3) Comment définir la notion de vacance ? Quelle durée minimum de vacance pour bénéficier de l’exonération de taxe foncière ?

 

L’administration fiscale précise que d’une façon générale, on ne doit considérer comme vacante qu’une maison ou partie de maison ne renfermant aucun mobilier ou ne contenant qu’un mobilier notoirement insuffisant pour en permettre l’occupation. Mais une maison louée ne peut en aucun cas être considérée comme vacante, même si le locataire ne l’occupe pas et la conserve dégarnie de meubles.
 

Ainsi, ne peut prétendre au bénéfice de ce dégrèvement :

  • Une maison occupée par un gardien, encore bien que ce dernier serait logé gratuitement ;

  • Une maison occupée par des locataires dont la validité du titre d’occupation fait l’objet d’une contestation ;

  • Une maison occupée par d’anciens locataires dont l’expulsion a été ordonnée par décision de justice et qui se sont maintenus dans les lieux.
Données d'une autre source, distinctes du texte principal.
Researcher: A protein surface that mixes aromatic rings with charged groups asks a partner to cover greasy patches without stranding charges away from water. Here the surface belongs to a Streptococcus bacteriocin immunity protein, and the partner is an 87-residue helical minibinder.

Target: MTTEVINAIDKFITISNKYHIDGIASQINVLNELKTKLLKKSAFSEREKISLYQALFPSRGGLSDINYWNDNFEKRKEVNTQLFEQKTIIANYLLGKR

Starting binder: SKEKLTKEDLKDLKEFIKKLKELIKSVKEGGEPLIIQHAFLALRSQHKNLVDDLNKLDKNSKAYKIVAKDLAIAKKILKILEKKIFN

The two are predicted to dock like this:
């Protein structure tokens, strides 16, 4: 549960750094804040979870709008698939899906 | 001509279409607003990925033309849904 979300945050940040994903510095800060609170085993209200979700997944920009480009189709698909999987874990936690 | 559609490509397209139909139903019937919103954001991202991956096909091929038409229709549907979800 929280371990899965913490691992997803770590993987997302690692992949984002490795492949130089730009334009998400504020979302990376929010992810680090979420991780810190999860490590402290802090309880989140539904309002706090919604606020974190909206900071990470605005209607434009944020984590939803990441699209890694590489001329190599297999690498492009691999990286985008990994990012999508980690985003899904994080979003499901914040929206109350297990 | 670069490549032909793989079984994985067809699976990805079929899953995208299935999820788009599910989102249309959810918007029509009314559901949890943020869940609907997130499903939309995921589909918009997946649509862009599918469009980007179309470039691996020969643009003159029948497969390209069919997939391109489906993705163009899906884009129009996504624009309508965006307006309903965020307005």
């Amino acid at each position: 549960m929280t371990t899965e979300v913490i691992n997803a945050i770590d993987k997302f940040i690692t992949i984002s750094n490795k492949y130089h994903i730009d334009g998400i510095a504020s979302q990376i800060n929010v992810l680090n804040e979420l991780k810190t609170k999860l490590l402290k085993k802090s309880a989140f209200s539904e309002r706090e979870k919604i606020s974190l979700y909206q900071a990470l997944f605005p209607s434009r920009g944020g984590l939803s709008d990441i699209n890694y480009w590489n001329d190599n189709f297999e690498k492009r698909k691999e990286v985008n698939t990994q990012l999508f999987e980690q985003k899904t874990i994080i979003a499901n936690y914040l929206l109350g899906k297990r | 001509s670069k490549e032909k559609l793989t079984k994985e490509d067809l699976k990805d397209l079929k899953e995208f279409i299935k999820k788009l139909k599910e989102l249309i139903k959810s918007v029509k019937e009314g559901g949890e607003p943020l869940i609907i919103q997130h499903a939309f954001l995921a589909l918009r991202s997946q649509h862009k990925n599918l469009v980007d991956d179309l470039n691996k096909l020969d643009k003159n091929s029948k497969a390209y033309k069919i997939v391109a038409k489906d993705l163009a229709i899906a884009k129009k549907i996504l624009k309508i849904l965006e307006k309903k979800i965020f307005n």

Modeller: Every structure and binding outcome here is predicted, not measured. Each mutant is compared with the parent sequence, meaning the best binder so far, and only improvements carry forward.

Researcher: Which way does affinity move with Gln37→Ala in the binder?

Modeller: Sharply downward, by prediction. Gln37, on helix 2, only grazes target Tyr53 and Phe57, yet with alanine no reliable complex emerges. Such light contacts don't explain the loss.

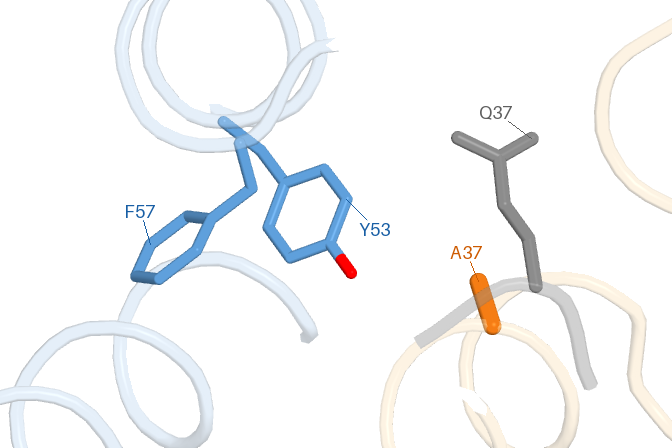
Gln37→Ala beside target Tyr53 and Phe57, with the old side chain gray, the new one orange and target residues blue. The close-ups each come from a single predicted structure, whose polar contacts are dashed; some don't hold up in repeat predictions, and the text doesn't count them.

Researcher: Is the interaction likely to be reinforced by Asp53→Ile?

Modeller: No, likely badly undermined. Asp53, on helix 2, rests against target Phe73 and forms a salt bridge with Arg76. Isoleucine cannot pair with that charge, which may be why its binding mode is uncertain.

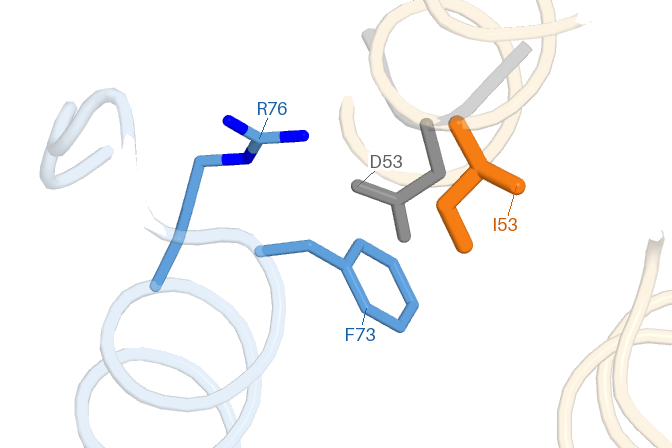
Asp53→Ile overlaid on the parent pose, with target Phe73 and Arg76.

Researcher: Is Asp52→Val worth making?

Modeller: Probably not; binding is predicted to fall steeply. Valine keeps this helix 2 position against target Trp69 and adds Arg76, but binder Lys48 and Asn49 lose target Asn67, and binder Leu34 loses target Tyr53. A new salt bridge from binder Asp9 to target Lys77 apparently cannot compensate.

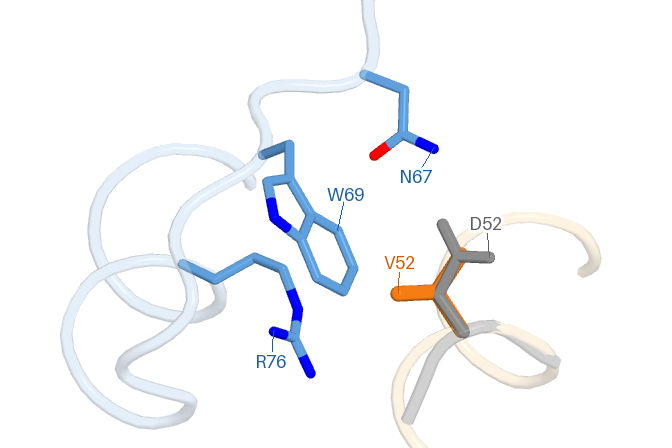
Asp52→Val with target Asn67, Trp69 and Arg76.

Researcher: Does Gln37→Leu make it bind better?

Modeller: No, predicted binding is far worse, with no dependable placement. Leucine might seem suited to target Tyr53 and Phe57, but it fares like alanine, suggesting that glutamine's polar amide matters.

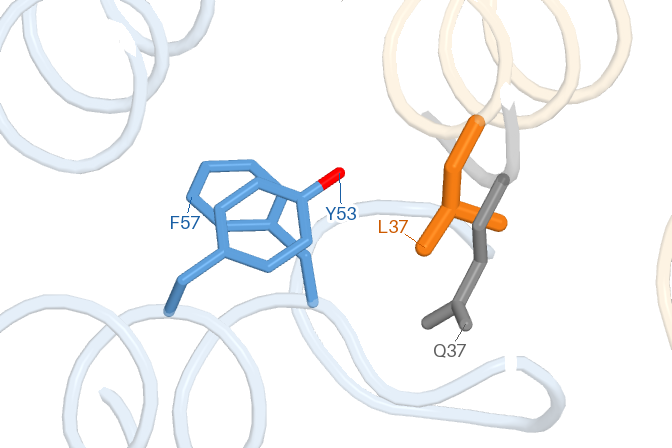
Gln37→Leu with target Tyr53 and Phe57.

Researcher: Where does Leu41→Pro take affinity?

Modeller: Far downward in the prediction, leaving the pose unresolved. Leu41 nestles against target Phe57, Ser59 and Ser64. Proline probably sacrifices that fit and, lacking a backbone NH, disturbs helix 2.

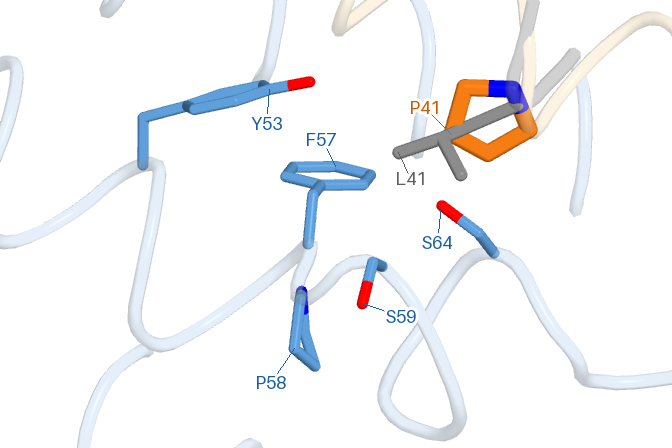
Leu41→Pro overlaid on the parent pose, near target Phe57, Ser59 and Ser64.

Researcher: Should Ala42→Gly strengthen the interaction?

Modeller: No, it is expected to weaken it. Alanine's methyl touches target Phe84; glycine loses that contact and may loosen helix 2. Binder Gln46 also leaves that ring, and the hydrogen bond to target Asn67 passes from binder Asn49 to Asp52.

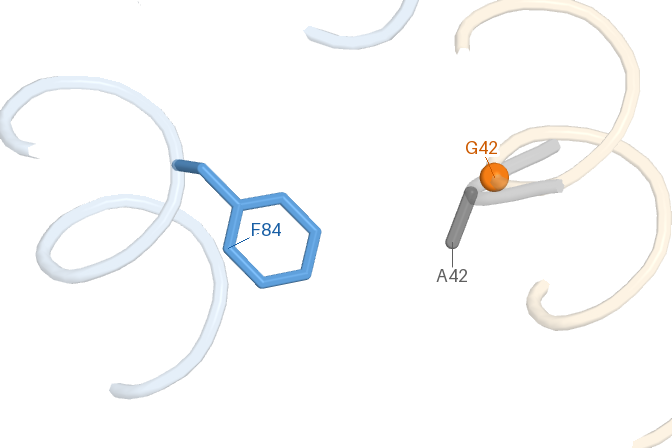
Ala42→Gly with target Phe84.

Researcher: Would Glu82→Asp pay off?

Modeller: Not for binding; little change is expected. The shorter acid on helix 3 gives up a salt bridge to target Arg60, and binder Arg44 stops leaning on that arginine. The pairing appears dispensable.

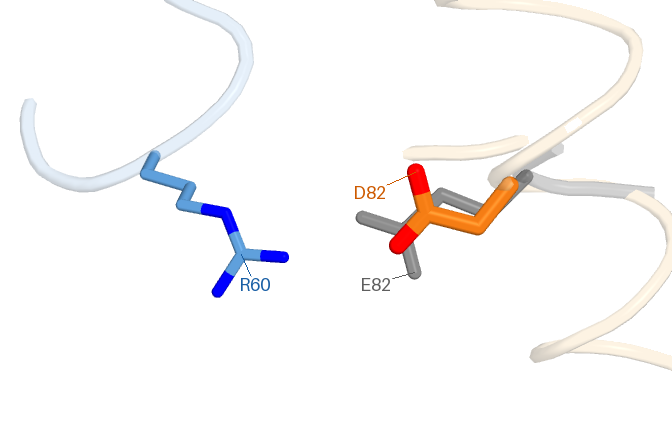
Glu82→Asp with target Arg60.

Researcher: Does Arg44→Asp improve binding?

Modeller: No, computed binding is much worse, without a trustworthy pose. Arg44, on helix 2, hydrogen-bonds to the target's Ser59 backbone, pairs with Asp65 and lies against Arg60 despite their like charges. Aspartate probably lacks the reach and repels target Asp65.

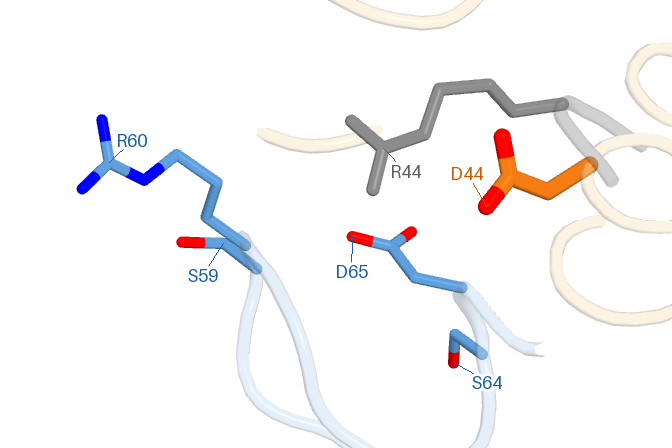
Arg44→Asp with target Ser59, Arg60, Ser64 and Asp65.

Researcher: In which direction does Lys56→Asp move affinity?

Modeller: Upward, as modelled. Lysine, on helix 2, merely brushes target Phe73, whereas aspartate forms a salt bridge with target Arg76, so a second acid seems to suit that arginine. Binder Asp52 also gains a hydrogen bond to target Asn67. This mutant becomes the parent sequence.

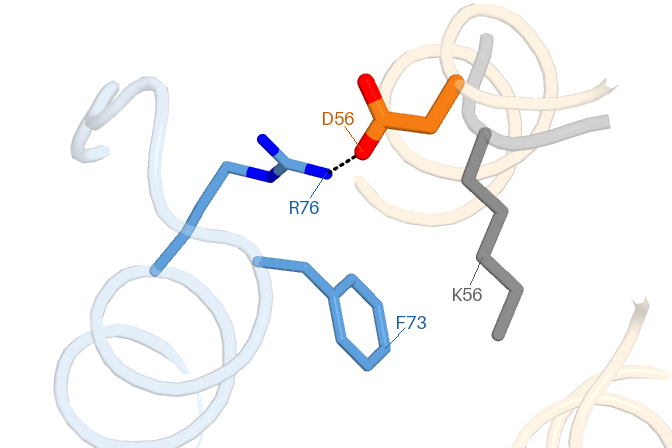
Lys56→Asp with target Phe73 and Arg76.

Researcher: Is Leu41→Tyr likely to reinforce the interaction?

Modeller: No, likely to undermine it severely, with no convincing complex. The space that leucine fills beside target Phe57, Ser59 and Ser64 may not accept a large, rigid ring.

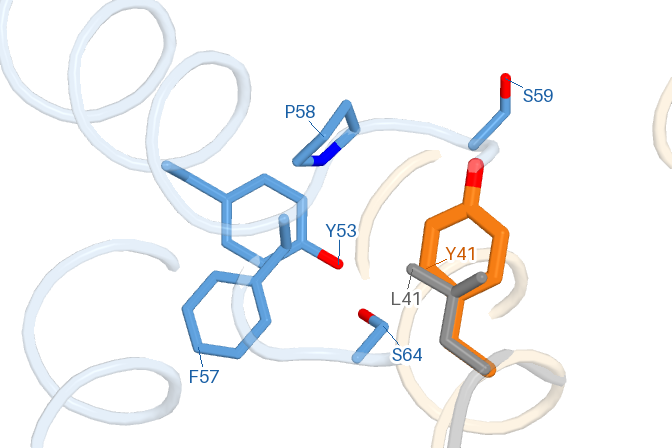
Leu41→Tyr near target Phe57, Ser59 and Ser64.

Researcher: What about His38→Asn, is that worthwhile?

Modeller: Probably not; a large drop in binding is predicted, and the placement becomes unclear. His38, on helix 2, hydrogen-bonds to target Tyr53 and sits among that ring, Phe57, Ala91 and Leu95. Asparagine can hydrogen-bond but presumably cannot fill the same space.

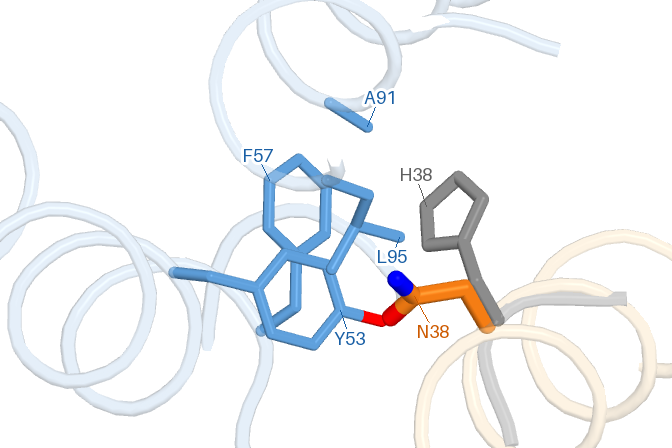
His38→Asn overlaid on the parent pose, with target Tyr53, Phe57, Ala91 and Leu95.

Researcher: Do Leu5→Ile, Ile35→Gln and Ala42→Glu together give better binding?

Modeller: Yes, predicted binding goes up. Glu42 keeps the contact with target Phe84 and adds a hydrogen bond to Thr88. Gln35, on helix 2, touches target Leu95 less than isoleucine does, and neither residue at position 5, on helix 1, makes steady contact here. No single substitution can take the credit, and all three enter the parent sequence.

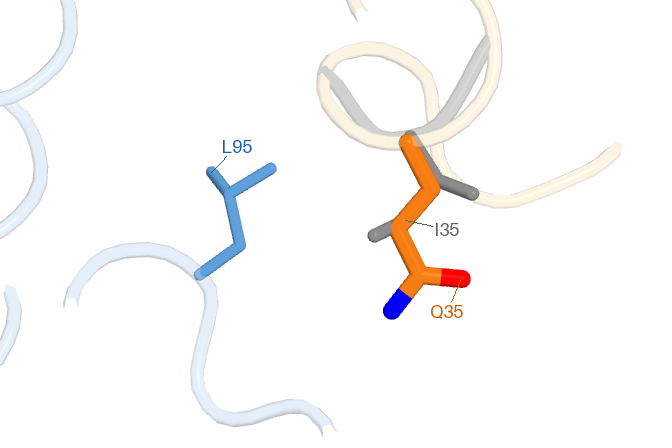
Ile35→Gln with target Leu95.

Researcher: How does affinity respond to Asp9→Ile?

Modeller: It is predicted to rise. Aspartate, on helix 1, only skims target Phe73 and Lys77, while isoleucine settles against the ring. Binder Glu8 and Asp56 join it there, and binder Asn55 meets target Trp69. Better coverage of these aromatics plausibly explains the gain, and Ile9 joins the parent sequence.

De surcroît, l’article 1389 du CGI précise que la vacance doit être d’une durée minimum de 3 mois consécutive.

 

4) Comment demander le dégrèvement ? Quelle procédure ?

 

Les réclamations tendant à obtenir le dégrèvement doivent être présentées au plus tard le 31 décembre de l’année suivant celle au cours de laquelle la vacance ou l’inexploitation atteint la durée minimum exigée.

 

Ainsi, si au cours de l’année 2017 vous avez subi une vacance locative indépendante de votre volonté d’une durée supérieure à 3 mois, vous devez faire une réclamation auprès de l’administration fiscale avant le 31/12/2018.

 

Vous devez donc adresser une simple lettre au service des finances publiques compétent pour la recevoir. Il n’est pas nécessaire qu’elle soit expédiée par pli recommandé. Pour qu’une lettre constitue une réclamation contentieuse, il faut que le contribuable formule explicitement une réclamation, qu’il conteste la créance de la direction générale des finances publiques.

 

Toute réclamation doit, à peine d’irrecevabilité :

 

  • Mentionner l’imposition contestée (LPF, art. R*197-3, a) ;

  • Contenir l’exposé sommaire des moyens et les conclusions de la partie ;

  • Porter la signature manuscrite de son auteur ;

  • Etre accompagnée soit de l’avis d’imposition, d’une copie de cet avis ou d’un extrait du rôle, soit de l’avis de mise en recouvrement ou d’une copie de cet avis.

Il ne vous reste plus qu’à contacter votre centre d’impôts.